Kolaflavanone

Identifiers
- IUPAC name (2R,3R)-8-[(2S,3R)-5,7-dihydroxy-2-(4-hydroxyphenyl)-4-oxo-2,3-dihydrochromen-3-yl]-3,5,7-trihydroxy-2-(3-hydroxy-4-methoxyphenyl)-2,3-dihydrochromen-4-one;
- CAS Number: 68705-66-8 97560-11-7;
- PubChem CID: 155169;
- ChemSpider: 136697;
- UNII: VY4E467596;
- KEGG: C09761;
- ChEBI: CHEBI:28521;
- ChEMBL: ChEMBL4794351;
- CompTox Dashboard (EPA): DTXSID80243039 ;

Chemical and physical data
- Formula: C_{31}H_{24}O_{12}
- Molar mass: 588.521 g·mol^{−1}
- 3D model (JSmol): Interactive image;
- SMILES COC1=C(C=C(C=C1)[C@@H]2[C@H](C(=O)C3=C(C=C(C(=C3O2)[C@@H]4[C@H](OC5=CC(=CC(=C5C4=O)O)O)C6=CC=C(C=C6)O)O)O)O)O COC1=C(C=C(C=C1)[C@@H]2[C@H](C(=O)C3=C(C=C(C(=C3O2)[C@@H]4[C@H](OC5=CC(=CC(=C5C4=O)O)O)C6=CC=C(C=C6)O)O)O)O)O;
- InChI InChI=1S/C31H24O12/c1-41-20-7-4-13(8-16(20)34)30-28(40)27(39)24-19(37)11-18(36)23(31(24)43-30)25-26(38)22-17(35)9-15(33)10-21(22)42-29(25)12-2-5-14(32)6-3-12/h2-11,25,28-30,32-37,40H,1H3/t25-,28-,29+,30+/m0/s1; Key:GJWXCPDVDRIBKP-CNTBMXMRSA-N;

= Kolaflavanone =

Kola nut flavanone

Kolaflavanone is a biflavonoid isolated from the nuts of Garcinia kola.
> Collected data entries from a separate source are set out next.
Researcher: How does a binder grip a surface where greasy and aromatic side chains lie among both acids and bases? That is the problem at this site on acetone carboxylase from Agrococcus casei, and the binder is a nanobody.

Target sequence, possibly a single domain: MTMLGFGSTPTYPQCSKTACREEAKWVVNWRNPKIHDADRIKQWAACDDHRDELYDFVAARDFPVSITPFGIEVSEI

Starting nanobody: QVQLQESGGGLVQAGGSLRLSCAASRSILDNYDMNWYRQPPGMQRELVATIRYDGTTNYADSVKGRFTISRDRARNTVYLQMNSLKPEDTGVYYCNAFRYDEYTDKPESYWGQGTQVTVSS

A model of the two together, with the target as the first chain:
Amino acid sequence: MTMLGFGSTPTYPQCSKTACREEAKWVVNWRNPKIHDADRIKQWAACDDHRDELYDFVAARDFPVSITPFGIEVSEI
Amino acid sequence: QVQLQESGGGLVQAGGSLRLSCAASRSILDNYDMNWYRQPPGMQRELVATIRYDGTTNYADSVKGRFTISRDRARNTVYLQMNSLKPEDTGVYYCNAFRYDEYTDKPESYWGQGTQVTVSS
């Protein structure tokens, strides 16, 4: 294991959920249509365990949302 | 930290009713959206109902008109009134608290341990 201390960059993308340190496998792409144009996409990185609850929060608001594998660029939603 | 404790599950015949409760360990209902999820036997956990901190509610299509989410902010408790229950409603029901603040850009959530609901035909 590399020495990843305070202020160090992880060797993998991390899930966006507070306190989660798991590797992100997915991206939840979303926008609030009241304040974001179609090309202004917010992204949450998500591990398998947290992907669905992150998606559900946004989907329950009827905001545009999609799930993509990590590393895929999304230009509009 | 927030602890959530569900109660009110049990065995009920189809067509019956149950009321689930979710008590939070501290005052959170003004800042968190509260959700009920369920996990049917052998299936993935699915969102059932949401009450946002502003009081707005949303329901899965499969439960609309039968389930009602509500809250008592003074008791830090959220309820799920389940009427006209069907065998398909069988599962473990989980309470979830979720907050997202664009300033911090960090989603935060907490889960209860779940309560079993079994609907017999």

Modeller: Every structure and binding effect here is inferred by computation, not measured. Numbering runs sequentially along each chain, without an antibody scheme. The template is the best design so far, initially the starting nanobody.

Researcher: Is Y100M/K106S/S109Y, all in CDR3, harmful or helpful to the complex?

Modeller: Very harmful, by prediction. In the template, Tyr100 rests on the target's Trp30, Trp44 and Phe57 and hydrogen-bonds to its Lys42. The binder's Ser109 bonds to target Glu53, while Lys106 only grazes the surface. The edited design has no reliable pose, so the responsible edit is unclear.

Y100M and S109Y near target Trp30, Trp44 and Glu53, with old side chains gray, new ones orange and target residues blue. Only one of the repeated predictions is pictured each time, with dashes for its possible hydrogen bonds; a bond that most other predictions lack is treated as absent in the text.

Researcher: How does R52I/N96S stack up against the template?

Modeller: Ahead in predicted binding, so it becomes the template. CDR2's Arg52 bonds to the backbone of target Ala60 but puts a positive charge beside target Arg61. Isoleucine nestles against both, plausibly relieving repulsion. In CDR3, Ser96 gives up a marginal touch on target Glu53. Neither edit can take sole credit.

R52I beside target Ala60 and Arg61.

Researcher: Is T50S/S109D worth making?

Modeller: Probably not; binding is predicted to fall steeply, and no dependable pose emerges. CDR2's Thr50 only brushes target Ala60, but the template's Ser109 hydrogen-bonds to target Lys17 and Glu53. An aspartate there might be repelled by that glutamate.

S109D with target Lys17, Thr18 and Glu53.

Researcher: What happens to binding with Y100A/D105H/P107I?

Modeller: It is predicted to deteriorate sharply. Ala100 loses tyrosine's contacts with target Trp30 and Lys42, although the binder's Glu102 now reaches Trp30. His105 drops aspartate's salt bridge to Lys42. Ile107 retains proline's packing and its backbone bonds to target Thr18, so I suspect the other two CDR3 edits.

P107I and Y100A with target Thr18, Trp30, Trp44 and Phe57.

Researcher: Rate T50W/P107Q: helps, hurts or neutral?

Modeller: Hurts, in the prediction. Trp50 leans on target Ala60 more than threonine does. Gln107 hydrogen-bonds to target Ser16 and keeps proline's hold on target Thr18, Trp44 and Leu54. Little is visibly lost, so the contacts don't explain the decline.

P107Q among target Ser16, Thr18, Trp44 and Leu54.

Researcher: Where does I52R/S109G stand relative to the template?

It has been reported to exhibit antioxidant, neuroprotective, antidiabetic, and reproductive protective effects in experimental models.

It shows antioxidant activity, including protection against gamma-radiation in animal models. Studies in Drosophila melanogaster suggest potential anti-Parkinson effects as well as increased longevity.

Kolaflavanone (as part of the biflavonoid fraction kolaviron) has also been investigated for protective effects against reproductive toxicity. Findings from animal studies suggest amelioration of chemically or radiation-induced reproductive damage, although vitamin E has shown similar protective effects. In vitro studies indicate that kolaflavanone may protect neuronal cell lines from toxic insults induced by the herbicide atrazine, a known endocrine-disrupting chemical. Kolaflavanone has further been reported to exert antidiabetic effects in experimental models.

Extraction methods for biflavonoids from Garcinia kola nuts, including kolaflavanone, have been described in patent literature.